Deram-lhe uma panela de barro. Ele encheu-a de água e deitou-lhe a pedra dentro.
– Agora se me deixassem estar a panelinha aí ao pé das brasas.
Deixaram. Assim que a panela começou a chiar, disse ele:
– Com um bocadinho de unto é que o caldo ficava de primor.
Foram-lhe buscar um pedaço de unto. Ferveu, ferveu, e a gente da casa pasmada para o que via. Diz o frade, provando o caldo:
– Está um bocadinho insosso; bem precisa de uma pedrinha de sal.
Também lhe deram o sal. Temperou, provou, e disse:
-Agora é que com uns olhinhos de couve ficava que os anjos o comeriam.

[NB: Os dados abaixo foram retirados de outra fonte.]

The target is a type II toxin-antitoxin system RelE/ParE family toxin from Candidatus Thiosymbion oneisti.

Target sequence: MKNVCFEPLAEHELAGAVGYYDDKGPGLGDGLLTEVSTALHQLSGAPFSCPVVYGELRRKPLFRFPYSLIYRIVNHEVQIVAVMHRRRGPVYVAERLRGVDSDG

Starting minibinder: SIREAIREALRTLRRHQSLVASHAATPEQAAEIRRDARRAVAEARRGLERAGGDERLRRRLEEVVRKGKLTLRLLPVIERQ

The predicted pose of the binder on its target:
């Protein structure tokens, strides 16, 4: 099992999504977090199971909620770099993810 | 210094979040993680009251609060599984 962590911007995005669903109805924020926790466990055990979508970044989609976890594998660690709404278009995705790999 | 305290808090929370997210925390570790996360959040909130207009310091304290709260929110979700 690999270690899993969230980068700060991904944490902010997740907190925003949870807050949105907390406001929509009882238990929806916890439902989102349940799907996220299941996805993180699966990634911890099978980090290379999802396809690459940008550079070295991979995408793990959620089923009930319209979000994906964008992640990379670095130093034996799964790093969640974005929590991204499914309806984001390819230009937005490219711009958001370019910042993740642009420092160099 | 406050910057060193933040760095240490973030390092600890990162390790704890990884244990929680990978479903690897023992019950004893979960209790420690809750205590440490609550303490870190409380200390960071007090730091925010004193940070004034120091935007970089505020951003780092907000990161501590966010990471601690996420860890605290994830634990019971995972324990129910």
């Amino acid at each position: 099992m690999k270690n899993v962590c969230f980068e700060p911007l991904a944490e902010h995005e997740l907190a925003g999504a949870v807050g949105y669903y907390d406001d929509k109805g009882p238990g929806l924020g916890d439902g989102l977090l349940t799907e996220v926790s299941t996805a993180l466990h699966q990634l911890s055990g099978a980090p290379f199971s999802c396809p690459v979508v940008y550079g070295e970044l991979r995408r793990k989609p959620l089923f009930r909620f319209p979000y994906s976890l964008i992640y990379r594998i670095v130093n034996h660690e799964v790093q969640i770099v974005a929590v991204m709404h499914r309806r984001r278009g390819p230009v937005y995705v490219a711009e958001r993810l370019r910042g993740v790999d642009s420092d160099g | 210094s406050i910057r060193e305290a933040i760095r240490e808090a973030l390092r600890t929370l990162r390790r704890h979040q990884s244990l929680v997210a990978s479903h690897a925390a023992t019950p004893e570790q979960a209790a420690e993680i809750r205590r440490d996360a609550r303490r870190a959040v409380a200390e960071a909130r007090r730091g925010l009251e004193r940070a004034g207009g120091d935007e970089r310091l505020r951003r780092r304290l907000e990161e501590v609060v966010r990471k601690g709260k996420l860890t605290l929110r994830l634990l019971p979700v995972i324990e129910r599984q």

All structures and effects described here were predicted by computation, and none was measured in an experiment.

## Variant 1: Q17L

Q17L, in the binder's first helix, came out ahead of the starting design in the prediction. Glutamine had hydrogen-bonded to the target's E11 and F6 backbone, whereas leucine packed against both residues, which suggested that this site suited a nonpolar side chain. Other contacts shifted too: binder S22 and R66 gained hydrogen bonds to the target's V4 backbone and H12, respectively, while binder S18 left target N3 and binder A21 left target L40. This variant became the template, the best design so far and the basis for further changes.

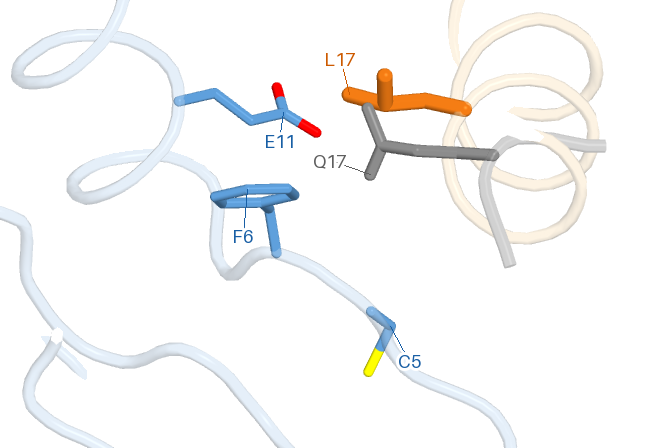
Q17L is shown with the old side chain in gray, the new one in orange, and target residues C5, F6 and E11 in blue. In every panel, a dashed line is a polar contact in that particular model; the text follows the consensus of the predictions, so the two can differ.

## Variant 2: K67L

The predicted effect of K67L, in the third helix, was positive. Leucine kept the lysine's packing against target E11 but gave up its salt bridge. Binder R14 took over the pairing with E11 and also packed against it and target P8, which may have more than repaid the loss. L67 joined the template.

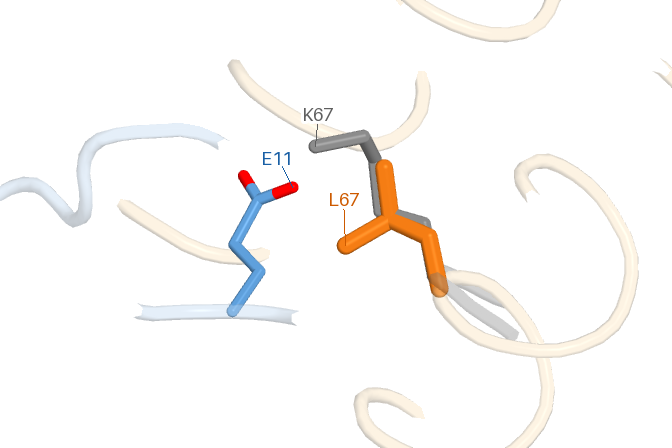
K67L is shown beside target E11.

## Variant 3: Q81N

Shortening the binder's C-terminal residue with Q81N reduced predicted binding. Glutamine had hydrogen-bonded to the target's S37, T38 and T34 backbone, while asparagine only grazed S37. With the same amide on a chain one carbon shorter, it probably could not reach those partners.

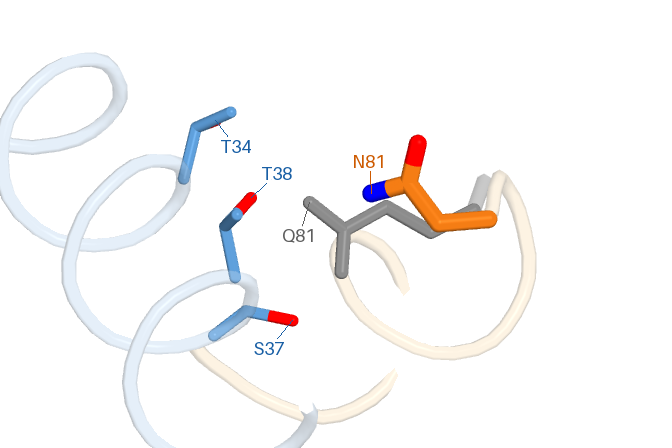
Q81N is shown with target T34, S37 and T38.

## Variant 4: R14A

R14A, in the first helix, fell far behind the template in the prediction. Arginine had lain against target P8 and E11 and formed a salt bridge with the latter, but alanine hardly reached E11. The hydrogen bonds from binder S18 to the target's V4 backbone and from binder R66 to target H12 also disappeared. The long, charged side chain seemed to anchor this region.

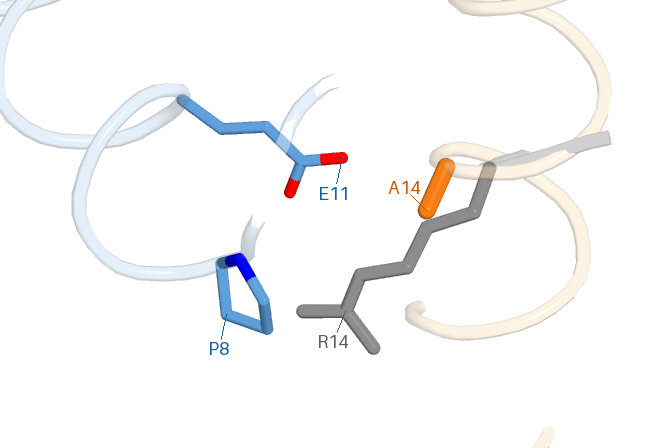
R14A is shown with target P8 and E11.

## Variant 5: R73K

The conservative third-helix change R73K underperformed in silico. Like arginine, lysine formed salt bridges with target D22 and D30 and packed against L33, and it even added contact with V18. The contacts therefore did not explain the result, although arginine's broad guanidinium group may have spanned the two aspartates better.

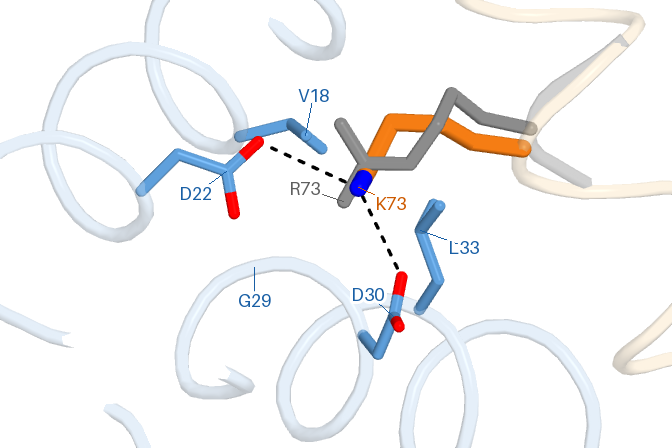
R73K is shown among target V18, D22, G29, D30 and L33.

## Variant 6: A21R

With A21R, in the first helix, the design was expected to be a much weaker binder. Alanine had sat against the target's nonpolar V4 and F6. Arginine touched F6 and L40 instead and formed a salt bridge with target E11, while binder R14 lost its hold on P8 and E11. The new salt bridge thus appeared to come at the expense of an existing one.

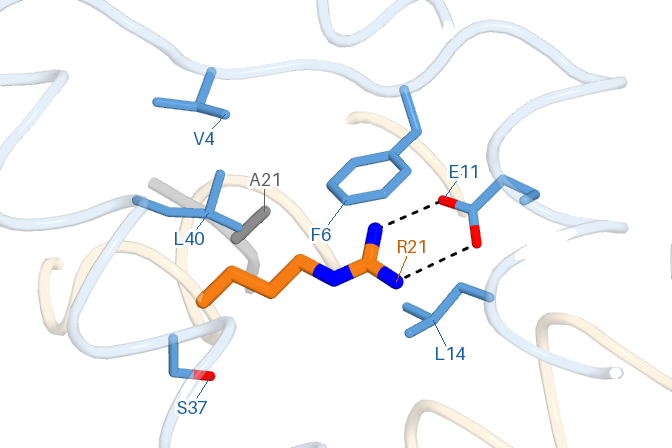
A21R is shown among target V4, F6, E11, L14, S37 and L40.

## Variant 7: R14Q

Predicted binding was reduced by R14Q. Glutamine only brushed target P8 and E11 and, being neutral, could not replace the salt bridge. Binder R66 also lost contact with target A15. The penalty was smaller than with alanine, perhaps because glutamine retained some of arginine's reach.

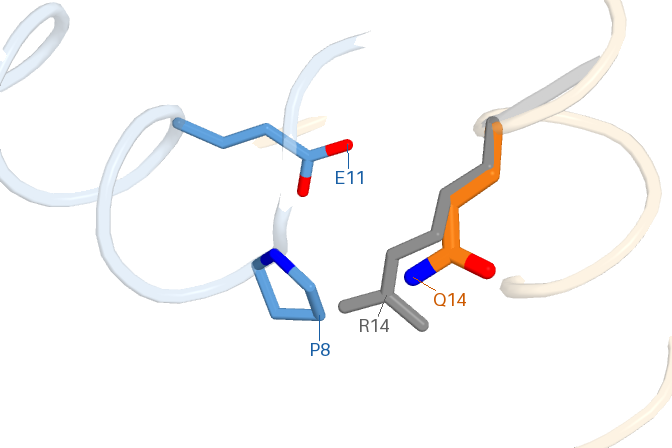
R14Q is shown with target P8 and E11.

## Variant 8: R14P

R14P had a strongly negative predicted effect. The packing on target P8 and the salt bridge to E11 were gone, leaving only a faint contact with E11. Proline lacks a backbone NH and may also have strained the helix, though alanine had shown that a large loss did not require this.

A dona da casa foi à horta e trouxe-lhe duas couves tenras. O frade limpou-as, e ripou-as com os dedos deitando as folhas na panela.

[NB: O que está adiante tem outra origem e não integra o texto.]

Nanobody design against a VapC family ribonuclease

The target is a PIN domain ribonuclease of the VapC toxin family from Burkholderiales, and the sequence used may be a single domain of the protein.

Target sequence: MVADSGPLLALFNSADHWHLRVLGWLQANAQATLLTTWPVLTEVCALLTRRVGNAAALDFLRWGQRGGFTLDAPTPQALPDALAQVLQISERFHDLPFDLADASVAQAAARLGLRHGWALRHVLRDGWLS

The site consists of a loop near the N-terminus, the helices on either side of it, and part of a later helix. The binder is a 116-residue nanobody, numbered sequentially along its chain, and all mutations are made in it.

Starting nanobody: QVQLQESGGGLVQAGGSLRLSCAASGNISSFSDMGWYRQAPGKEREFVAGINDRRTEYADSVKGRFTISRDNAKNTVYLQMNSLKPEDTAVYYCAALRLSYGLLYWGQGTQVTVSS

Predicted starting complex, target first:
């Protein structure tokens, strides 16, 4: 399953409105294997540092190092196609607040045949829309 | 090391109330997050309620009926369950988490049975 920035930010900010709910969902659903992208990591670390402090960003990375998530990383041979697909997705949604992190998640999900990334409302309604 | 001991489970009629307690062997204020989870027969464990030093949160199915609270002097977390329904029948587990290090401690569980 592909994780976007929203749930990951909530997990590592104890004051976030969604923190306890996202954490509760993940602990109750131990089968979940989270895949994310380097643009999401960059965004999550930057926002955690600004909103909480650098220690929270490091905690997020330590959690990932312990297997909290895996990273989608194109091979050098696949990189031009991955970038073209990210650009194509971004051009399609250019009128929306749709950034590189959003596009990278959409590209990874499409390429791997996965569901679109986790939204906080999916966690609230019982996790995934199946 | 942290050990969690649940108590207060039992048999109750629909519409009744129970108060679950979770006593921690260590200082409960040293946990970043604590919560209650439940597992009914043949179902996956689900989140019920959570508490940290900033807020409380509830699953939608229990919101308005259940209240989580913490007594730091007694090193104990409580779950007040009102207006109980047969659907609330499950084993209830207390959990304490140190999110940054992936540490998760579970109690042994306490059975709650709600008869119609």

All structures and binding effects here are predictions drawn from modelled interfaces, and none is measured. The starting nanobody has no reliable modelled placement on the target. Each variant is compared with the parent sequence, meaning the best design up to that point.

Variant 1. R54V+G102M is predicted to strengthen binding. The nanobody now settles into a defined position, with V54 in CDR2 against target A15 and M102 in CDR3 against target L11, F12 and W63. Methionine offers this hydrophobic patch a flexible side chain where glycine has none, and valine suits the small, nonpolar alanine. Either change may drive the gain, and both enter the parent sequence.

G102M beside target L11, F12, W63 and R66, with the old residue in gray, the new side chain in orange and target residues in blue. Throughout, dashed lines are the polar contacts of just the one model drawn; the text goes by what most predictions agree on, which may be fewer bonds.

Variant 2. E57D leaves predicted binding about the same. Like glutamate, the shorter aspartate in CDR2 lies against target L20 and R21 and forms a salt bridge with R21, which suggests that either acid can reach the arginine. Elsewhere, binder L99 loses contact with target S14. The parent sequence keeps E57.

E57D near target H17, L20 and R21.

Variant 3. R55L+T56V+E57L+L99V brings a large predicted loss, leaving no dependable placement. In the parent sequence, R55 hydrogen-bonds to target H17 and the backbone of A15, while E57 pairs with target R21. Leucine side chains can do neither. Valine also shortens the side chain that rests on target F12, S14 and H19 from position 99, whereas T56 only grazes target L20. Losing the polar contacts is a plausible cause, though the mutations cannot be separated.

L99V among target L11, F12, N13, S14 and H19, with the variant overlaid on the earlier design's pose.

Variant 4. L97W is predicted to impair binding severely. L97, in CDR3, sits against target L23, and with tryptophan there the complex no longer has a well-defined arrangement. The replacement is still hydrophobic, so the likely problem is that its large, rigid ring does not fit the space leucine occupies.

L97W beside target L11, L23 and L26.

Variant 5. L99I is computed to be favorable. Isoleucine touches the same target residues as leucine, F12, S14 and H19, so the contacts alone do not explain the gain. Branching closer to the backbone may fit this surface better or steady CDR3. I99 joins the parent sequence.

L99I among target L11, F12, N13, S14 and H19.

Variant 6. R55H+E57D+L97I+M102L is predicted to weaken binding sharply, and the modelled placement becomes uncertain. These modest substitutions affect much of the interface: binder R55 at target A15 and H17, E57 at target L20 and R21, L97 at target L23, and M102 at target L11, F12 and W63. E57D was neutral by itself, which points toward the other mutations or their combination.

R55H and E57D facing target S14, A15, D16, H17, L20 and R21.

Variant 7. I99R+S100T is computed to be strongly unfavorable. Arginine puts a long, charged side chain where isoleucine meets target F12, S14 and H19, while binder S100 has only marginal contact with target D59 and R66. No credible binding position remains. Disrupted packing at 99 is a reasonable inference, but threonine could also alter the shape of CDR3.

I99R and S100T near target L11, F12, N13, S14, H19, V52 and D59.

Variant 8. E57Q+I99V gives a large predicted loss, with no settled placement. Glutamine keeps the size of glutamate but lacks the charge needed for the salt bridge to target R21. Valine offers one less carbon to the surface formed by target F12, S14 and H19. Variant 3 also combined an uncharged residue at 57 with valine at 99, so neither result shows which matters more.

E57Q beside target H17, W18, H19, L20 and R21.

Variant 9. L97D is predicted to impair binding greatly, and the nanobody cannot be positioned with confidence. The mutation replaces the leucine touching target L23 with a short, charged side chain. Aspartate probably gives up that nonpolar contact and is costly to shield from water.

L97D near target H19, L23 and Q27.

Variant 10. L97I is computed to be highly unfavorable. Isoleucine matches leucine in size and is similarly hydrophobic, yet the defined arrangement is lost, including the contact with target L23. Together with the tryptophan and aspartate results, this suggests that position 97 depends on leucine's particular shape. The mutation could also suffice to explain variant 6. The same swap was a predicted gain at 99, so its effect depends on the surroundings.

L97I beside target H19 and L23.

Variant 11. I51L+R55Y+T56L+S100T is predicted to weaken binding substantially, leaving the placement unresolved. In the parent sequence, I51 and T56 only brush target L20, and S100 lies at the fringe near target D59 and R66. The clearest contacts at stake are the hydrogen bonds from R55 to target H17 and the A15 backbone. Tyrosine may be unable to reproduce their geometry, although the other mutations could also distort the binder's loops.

Quando os olhos já estavam aferventados disse o frade:
– Ai, um naquinho de chouriço é que lhe dava uma graça...
Trouxeram-lhe um pedaço de chouriço; ele botou-o à panela, e enquanto se cozia, tirou do
alforge pão, e arranjou-se para comer com vagar. O caldo cheirava que era um regalo. Comeu e lambeu o beiço; depois de despejada a panela ficou a pedra no fundo; a gente da casa, que
estava com os olhos nele, perguntou-lhe:
– Ó senhor frade, então a pedra?
Respondeu o frade:
– A pedra lavo-a e levo-a comigo para outra vez.
E assim comeu onde não lhe queriam dar nada.